Analyses stratifiées par âge
- Patients ≤60 ans (n=190) : Plus d’hommes (93,2 % vs. 69,0 %, P<0,001), de fumeurs (78,9 % vs. 51,1 %, P<0,001) et de classe Killip basse (37,9 % vs. 66,8 % ≥Killip II, P<0,001). L’HCY ne prédissait pas les MACCE (HR :0,972, P=0,233).

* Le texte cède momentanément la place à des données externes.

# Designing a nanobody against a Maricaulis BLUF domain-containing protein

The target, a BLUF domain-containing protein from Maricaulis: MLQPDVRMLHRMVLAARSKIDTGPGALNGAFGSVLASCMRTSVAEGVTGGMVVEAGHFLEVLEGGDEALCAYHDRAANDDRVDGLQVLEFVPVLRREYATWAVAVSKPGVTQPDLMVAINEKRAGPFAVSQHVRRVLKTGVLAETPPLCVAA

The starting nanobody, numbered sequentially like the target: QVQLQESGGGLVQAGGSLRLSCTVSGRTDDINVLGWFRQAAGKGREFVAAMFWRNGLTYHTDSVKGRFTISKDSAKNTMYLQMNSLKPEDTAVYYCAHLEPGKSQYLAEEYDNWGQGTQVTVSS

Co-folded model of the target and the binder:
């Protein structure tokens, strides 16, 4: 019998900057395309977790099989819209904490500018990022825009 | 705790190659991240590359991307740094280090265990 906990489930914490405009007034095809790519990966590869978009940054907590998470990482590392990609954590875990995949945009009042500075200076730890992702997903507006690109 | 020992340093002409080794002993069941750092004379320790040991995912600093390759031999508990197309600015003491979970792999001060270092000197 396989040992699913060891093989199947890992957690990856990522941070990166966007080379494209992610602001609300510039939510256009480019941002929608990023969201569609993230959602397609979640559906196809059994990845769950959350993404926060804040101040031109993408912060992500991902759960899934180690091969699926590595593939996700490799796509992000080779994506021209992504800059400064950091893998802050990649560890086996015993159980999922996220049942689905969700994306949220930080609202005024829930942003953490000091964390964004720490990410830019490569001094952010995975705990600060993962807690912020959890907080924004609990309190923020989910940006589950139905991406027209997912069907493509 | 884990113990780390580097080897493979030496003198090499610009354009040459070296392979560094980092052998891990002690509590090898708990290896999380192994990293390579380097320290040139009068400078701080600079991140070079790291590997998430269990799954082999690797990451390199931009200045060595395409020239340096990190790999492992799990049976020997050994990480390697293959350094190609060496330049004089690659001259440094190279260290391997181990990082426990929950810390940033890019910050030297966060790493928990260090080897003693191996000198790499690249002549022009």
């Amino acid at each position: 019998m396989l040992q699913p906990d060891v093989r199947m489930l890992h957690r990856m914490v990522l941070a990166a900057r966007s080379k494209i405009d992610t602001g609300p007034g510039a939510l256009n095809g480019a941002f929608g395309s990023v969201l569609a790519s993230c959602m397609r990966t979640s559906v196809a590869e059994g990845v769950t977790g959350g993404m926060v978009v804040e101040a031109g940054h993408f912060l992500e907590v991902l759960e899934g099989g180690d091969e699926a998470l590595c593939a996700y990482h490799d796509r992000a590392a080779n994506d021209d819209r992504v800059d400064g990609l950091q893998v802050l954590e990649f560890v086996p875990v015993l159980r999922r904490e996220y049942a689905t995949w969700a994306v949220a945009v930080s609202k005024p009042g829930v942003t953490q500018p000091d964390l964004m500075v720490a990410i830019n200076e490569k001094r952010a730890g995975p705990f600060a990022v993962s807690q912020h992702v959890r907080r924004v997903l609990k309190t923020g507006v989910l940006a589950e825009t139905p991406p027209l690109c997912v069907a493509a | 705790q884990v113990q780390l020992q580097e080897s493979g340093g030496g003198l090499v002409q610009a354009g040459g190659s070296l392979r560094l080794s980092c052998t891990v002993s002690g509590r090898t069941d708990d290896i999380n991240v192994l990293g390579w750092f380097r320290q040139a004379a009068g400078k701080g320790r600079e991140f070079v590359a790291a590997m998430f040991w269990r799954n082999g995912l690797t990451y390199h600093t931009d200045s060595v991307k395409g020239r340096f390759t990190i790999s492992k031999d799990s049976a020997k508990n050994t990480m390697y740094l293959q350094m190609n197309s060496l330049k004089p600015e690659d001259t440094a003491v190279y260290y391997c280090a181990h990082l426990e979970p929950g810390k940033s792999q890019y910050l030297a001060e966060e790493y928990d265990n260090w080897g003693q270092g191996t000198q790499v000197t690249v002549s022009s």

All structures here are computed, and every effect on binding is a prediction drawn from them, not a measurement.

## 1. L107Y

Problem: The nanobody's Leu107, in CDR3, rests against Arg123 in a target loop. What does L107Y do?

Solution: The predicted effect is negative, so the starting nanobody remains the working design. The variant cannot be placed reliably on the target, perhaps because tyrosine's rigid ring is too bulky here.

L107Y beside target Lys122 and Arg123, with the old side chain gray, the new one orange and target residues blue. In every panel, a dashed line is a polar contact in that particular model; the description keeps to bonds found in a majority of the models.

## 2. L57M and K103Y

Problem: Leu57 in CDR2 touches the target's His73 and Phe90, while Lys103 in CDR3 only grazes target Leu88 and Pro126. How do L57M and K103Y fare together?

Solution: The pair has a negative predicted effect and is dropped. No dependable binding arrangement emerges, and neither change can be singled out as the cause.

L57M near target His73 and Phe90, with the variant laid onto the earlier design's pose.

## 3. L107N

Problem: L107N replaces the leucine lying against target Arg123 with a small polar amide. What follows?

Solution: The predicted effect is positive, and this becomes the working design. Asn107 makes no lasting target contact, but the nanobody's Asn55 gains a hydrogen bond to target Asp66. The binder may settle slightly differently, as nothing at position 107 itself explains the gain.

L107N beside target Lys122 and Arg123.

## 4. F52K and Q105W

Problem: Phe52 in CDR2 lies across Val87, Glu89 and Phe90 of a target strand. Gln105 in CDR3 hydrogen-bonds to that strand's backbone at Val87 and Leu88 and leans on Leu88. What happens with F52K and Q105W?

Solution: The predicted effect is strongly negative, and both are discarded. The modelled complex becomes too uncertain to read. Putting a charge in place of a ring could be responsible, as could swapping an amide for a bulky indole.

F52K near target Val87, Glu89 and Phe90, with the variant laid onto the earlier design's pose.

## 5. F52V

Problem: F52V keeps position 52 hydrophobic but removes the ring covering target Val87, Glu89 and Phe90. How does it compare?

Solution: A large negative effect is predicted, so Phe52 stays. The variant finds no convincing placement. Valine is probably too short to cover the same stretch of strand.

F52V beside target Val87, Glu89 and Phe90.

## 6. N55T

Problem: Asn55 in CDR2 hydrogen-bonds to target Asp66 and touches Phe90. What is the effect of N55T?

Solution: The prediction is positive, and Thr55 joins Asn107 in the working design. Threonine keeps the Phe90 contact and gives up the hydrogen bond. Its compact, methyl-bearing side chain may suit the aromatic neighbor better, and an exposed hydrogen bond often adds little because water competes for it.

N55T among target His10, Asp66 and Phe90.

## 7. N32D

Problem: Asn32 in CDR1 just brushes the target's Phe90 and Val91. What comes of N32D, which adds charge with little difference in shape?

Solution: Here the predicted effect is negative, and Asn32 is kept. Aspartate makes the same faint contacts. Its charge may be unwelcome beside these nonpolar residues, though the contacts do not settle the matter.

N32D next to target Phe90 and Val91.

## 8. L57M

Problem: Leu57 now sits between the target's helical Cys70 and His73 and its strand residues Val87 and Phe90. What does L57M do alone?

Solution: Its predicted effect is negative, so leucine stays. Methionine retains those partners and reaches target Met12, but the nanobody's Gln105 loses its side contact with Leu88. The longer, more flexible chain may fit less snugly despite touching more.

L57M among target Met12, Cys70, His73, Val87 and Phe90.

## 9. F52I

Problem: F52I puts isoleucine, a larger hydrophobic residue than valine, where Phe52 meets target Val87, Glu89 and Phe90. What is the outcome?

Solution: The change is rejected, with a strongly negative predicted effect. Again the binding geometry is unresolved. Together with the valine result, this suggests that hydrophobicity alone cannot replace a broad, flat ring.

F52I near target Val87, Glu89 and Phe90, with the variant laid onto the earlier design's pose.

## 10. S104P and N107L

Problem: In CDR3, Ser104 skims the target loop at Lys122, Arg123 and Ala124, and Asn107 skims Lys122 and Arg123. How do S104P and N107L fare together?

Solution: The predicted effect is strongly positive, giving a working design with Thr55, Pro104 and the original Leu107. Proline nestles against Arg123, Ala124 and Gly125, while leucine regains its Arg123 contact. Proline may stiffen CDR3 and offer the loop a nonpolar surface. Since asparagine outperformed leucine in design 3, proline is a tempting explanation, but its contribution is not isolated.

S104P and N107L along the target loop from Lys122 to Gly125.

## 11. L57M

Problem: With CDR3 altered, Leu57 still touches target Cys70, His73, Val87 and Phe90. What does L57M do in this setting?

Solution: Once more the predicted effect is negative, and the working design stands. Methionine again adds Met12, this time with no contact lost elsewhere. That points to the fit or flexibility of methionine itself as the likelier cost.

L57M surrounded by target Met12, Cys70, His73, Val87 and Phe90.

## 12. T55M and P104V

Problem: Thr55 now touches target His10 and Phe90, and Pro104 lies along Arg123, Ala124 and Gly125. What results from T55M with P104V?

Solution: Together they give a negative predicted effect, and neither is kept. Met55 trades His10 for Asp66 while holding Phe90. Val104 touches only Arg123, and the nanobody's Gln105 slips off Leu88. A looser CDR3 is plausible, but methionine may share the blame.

- Patients >60 ans (n=229) : Scores GRACE plus élevés (173,02 vs. 128,34, P<0,001) et créatinine supérieure (710 vs. 665 mg/L, P<0,001). L’HCY élevée prédissait indépendamment les MACCE (HR :1,036, IC95 % :1,011–1,062, P=0,005), avec un seuil ROC à 14,05 µmol/L (AUC :0,662, sensibilité :74 %, spécificité :56 %).
Discussion
HCY et pronostic du STEMI
Bien que l’HCY soit impliquée dans le dysfonctionnement endothélial et le stress oxydatif, cette étude ne révèle aucune association indépendante avec les résultats dans la cohorte globale. Ceci rejoint des données contradictoires dans les syndromes coronariens aigus, où les facteurs de risque traditionnels (âge, hypertension) dominent. Cependant, l’analyse par âge souligne l’utilité de l’HCY chez les patients âgés, probablement en raison de l’altération rénale et des dommages vasculaires chroniques.
Considérations mécanistiques
Le rôle de l’HCY dans l’athérosclérose implique l’inflammation, l’activation plaquettaire et les lésions endothéliales. Toutefois, la physiopathologie aiguë du STEMI (rupture de plaque et occlusion thrombotique) pourrait masquer ses effets subtils. Chez les personnes âgées, l’exposition prolongée à une HCY élevée, combinée au déclin métabolique lié à l’âge, amplifierait ses effets délétères.
Implications cliniques
- Stratification du risque : Le dosage de l’HCY pourrait compléter les scores GRACE chez les patients âgés.
- Ciblage thérapeutique : Les essais de supplémentation en acide folique/vitamines B n’ont pas réduit les événements cardiovasculaires, suggérant que l’HCY serait un marqueur plutôt qu’une cible modifiable.
Conclusion
Cette étude souligne la valeur pronostique limitée de l’HCY dans les populations non sélectionnées de STEMI, mais met en lumière son utilité chez les patients âgés. L’hypertension, la classe Killip et la fonction rénale restent centrales dans l’évaluation du risque, tandis que le rôle de l’HCY semble contextuel, nécessitant des investigations complémentaires dans des cohortes spécifiques.